Direct-Beam Solar Irradiance Approximation with Trigonometric Series

Direct-Beam Solar Irradiance (DBSI) is a location-specific periodic function affected by three major factors: the Sun's energy output (or Sun's luminosity), the Earth's orbital motion, and the Earth's atmosphere. Quantitatively, Earth's atmosphere affects the incoming radiant energy the most and on the shortest time scale. Daily between 25% (for low Sun's zenith distances) to over 80% (for Sun close to the horizon) of incoming solar energy is stopped or altered by the atmosphere. The Earth's orbital motion causes approximately ±4% annual variation in the incoming radiant energy, while the Sun's luminosity varies only ±0.3% over an 11-year-long cycle. In this work an expansion of the DBSI into a fast-converging trigonometric series is presented. The frequencies of individual harmonic terms are expressed as linear combinations of two fundamental frequencies: 2π/24h frequency of the Sun’s local hour angle and ~2π/365day frequency of the Sun’s ecliptic longitude. The amplitudes and phases of individual harmonic terms depend on Earth’s obliquity and orbital parameters – the semi-major axis, eccentricity, and the longitude of perihelion. The general form of the DBSI approximation is given in Equation (1) where coefficients L_𝑙𝑜 and S_{𝑙𝑜,𝑡𝑜} are the trigonometric series that depend on the ecliptic Sun’s longitude l_o and local hour angle t_o. ℒ_𝑡,𝜆 is the Sun’s luminosity, and Θ_𝑡,𝜆,φ is the atmospheric transmissivity (which, for simplified applications, can be replaced by the Earth-atmosphere albedo). This expansion of DBSI is different from similar Fourier series expansions and has the advantage of being fully parameterized in terms of orbital elements, obliquity, and geographic coordinates. Application of this method eliminates the need for the pre-calculated, location-specific tables of coefficients required by the Fourier series. The trigonometric series have global coverage with arbitrary accuracy in capturing the seasonal effects on DBSI. The accuracy of truncated series, including the third order harmonic term, varies annually only within ±0.4 W/m² for any latitude (Figure 1). The accuracy of series that include the second order term varies in range ±1.4 W/m².

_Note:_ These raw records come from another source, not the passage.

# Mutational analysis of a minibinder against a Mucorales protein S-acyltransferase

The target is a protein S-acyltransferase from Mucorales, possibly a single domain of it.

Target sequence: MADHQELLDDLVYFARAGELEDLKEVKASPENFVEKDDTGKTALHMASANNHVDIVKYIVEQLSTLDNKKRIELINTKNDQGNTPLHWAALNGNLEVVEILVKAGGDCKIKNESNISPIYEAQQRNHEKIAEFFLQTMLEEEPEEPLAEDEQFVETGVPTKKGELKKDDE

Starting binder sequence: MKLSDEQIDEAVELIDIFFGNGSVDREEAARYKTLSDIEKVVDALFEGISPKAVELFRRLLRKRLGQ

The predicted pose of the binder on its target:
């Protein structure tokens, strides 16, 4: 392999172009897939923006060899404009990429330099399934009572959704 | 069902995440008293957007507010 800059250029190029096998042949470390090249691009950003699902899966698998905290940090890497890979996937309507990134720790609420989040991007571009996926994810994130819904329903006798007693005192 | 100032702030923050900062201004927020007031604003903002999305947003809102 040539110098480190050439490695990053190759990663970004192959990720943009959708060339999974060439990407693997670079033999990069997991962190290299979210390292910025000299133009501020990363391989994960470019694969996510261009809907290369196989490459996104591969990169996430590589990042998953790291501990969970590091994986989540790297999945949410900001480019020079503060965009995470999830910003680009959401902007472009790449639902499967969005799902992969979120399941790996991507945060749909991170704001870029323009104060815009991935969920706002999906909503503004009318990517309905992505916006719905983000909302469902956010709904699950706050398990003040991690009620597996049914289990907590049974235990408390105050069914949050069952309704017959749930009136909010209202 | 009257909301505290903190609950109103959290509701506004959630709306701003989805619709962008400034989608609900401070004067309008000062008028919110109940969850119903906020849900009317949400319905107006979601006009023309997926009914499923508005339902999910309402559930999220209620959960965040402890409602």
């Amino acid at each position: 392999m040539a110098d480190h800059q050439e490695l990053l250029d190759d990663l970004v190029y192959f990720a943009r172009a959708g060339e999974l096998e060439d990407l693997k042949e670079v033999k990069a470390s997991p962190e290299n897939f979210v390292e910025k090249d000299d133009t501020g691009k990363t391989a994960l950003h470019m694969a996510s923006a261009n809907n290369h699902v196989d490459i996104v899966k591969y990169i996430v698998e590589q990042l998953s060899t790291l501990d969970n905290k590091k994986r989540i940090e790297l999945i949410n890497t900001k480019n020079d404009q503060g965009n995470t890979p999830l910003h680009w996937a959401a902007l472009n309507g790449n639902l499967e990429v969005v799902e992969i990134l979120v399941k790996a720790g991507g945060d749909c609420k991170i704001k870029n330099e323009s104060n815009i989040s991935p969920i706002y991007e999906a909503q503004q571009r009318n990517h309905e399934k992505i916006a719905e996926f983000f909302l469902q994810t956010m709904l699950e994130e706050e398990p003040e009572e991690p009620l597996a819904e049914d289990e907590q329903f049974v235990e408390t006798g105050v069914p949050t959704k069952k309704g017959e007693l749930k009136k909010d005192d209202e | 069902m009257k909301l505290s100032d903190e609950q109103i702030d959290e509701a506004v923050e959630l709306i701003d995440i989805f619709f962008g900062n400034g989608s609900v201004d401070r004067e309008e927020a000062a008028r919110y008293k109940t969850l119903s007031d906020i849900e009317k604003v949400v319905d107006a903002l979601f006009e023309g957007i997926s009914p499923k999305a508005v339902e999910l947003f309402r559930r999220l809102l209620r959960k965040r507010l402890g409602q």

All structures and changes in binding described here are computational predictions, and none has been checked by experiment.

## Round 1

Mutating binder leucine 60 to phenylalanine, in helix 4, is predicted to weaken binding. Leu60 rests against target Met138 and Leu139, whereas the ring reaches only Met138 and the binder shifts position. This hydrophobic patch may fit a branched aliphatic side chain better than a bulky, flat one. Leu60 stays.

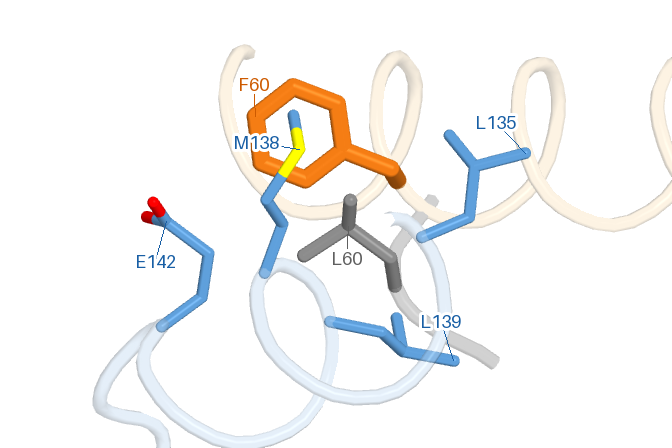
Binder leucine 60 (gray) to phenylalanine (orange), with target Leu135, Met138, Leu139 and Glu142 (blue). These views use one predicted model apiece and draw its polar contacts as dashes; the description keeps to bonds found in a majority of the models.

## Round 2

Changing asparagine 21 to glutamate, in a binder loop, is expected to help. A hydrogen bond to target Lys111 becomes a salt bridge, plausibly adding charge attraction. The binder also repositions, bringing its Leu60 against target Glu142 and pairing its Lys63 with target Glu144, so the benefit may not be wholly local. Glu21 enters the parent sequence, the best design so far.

The most important properties of the introduced DBSI approximating series are time continuity, global coverage, explicit dependence of amplitudes on Earth’s obliquity and orbital elements, and arbitrarily high accuracy. These properties of the DBSI approximations make them suitable for climate studies such as DBSI sensitivity to changes in orbital parameters and obliquity, as well as various engineering application such as photovoltaic energy production and building energy efficiency.

We present a detailed derivation of the DBSI approximating series, discuss their domain of applicability and provide benchmarking examples against the number of currently used approaches [1- 4].

References

[1] Lumb, F. E., 1964., "The Influence of Clouds on Hourly Amount of Total Solar Irradiance at the Sea Surface Level", Quart., J. Roy. Meteor. Soc. 90, 43-56.

[2] Reed, R. K., 1977 “On Estimating Insolation Over the Ocean” J. Phys. Oceanography, 7, 482-485.

[3] Attwater, M. A., Ball, J. T. 1980., "A Surface Radiation Model for Cloudy Atmospheres", Monthly Weather Review, 109, 878-888.

[4] Bird, R., 1984., "A Simple Solar Spectral Model for Direct Normal and Diffuse Horizontal and Irradiance", Solar Energy, 32, 461-471.